Empirische SozialforscherInnen brauchen Vertrauen – sowohl von den Institutionen, die ihre Tätigkeit finanziell unterstützen, als auch von den ProbandInnen, die ihnen Zugang zu persönlichen Informationen gewähren. Verfassungsrechtlich sind die Bedingungen, die akademisch eingebundene SozialwissenschaftlerInnen für ihre Arbeit benötigen, durch die Wissenschaftsfreiheit in Art 5 Abs. 3 GG abgesichert. Dennoch kann die notwendige Vertrauensbasis gefährdet werden, wenn sie sich beruflich mit Fragen beschäftigen, die für Strafverfolgungsbehörden von Interesse sein können, wie etwa Vorgänge im Justizvollzug oder Dispositionen ihrer Probanden zu terroristischen Straftaten. Solche Insider-Informationen können von großer Bedeutung für die Strafverfolgung sein. Ob entsprechende Unterlagen bei den ForscherInnen für Zwecke eines Strafverfahrens beschlagnahmt werden dürfen, ist zum Gegenstand heftiger Kontroversen geworden.

Eigentlich hat der Gesetzgeber die Frage im Jahre 2002 zugunsten der Forscher entschieden: Nach § 53 Abs. 1 Nr. 5 StPO sind Personen, die berufsmäßig bei der Vorbereitung oder Herstellung von „Druckwerken“ mitwirken, berechtigt, im Strafverfahren das Zeugnis über die ihnen im Hinblick auf ihre Tätigkeit gemachten Mitteilungen sowie über berufsbezogene Wahrnehmungen zu verweigern; und nach § 97 Abs. 5 Satz 1 StPO ist in gleichem Umfang die Beschlagnahme u.a. von Schriftstücken und Datenträgern bei ihnen unzulässig.
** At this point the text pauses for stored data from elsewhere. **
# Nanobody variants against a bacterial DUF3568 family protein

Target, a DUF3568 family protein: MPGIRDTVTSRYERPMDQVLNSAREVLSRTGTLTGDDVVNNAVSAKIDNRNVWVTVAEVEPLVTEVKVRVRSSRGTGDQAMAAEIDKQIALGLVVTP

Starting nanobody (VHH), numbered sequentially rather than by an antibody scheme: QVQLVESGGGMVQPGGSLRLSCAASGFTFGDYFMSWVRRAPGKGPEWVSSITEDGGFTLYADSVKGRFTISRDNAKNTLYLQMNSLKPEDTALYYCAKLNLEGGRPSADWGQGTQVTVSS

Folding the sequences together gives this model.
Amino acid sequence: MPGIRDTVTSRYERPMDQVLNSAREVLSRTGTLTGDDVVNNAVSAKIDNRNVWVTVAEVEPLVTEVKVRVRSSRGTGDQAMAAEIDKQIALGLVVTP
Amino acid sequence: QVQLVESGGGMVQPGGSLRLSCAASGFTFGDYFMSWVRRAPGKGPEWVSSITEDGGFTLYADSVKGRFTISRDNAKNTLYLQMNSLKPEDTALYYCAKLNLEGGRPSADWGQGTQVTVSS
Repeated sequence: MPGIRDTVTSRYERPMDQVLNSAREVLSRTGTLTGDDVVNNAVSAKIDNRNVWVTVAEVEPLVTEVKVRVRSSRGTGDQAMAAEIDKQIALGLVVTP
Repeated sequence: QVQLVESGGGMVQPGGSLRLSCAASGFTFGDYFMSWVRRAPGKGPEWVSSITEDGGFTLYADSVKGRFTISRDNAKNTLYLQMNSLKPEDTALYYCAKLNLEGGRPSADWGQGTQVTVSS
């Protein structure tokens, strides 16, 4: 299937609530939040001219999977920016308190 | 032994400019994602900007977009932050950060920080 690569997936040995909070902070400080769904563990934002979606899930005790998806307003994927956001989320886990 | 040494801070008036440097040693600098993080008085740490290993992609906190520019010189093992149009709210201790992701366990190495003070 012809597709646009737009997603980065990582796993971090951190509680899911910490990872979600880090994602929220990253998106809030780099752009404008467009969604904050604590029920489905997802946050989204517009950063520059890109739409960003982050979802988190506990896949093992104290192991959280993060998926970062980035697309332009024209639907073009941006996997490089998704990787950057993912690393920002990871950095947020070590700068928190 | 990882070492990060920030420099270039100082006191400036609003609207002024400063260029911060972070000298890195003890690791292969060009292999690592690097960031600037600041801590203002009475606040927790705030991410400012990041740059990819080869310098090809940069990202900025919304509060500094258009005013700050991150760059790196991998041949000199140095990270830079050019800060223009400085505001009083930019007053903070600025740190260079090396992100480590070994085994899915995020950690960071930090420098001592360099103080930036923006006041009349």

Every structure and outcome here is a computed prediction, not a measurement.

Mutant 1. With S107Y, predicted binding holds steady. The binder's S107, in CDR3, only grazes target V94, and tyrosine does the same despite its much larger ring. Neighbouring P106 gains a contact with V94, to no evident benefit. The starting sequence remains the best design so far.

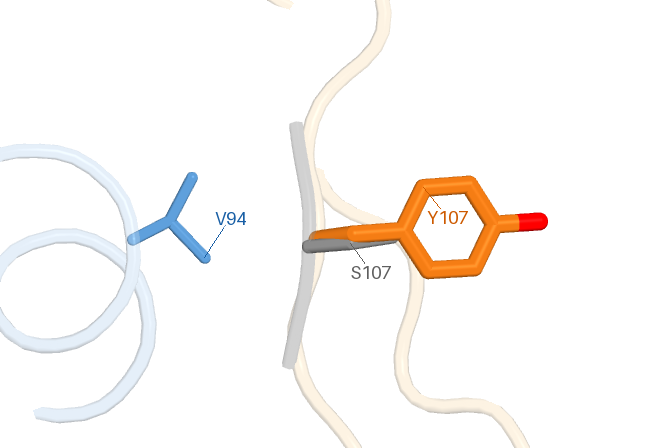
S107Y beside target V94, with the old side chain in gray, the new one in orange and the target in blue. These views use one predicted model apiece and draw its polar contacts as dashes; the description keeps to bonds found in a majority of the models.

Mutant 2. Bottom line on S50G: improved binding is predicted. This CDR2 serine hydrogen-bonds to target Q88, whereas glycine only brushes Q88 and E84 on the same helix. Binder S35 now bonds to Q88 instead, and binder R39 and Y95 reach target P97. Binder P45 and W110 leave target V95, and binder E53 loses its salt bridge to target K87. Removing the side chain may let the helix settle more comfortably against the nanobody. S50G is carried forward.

Dennoch hat das OLG München im Sommer 2020 in einem Beschluss (8 St ObWS 5/20) die Beschlagnahme von Unterlagen im Besitz eines Sozialforschers an der Universität Erlangen-Nürnberg für Zwecke des Strafverfahrens gegen von ihm befragte Personen bestätigt. Das Gericht hat eine ganze Batterie von Argumenten in Stellung gebracht, um zu begründen, dass §§ 53 und 97 StPO auf die Unterlagen des Professors nicht anwendbar sind. Die drei wichtigsten Gesichtspunkte sind:

  1. Der Gesetzgeber von 2002 hat an die Einbeziehung von WissenschaftlerInnen in das Beschlagnahmeverbot nicht gedacht, sondern wollte nur den Schutzbereich für Presse- und Rundfunkjournalisten erweitern.
  2. Wissenschaftliches Arbeiten ist auf größtmögliche Transparenz ausgerichtet, daher besteht anders als bei journalistischer Arbeit kein schützenswertes Interesse an Quellenschutz.
  3. Zwar können sich WissenschaftlerInnen grundsätzlich auf die Wissenschaftsfreiheit berufen; diese ist aber in jedem Einzelfall gegen das durch den Grundsatz der Rechtsstaatlichkeit geschützte Interesse an einer „funktionierenden Strafrechtspflege“ abzuwägen. Beim Verdacht schwerer Straftaten muss die Wissenschaftsfreiheit zurücktreten.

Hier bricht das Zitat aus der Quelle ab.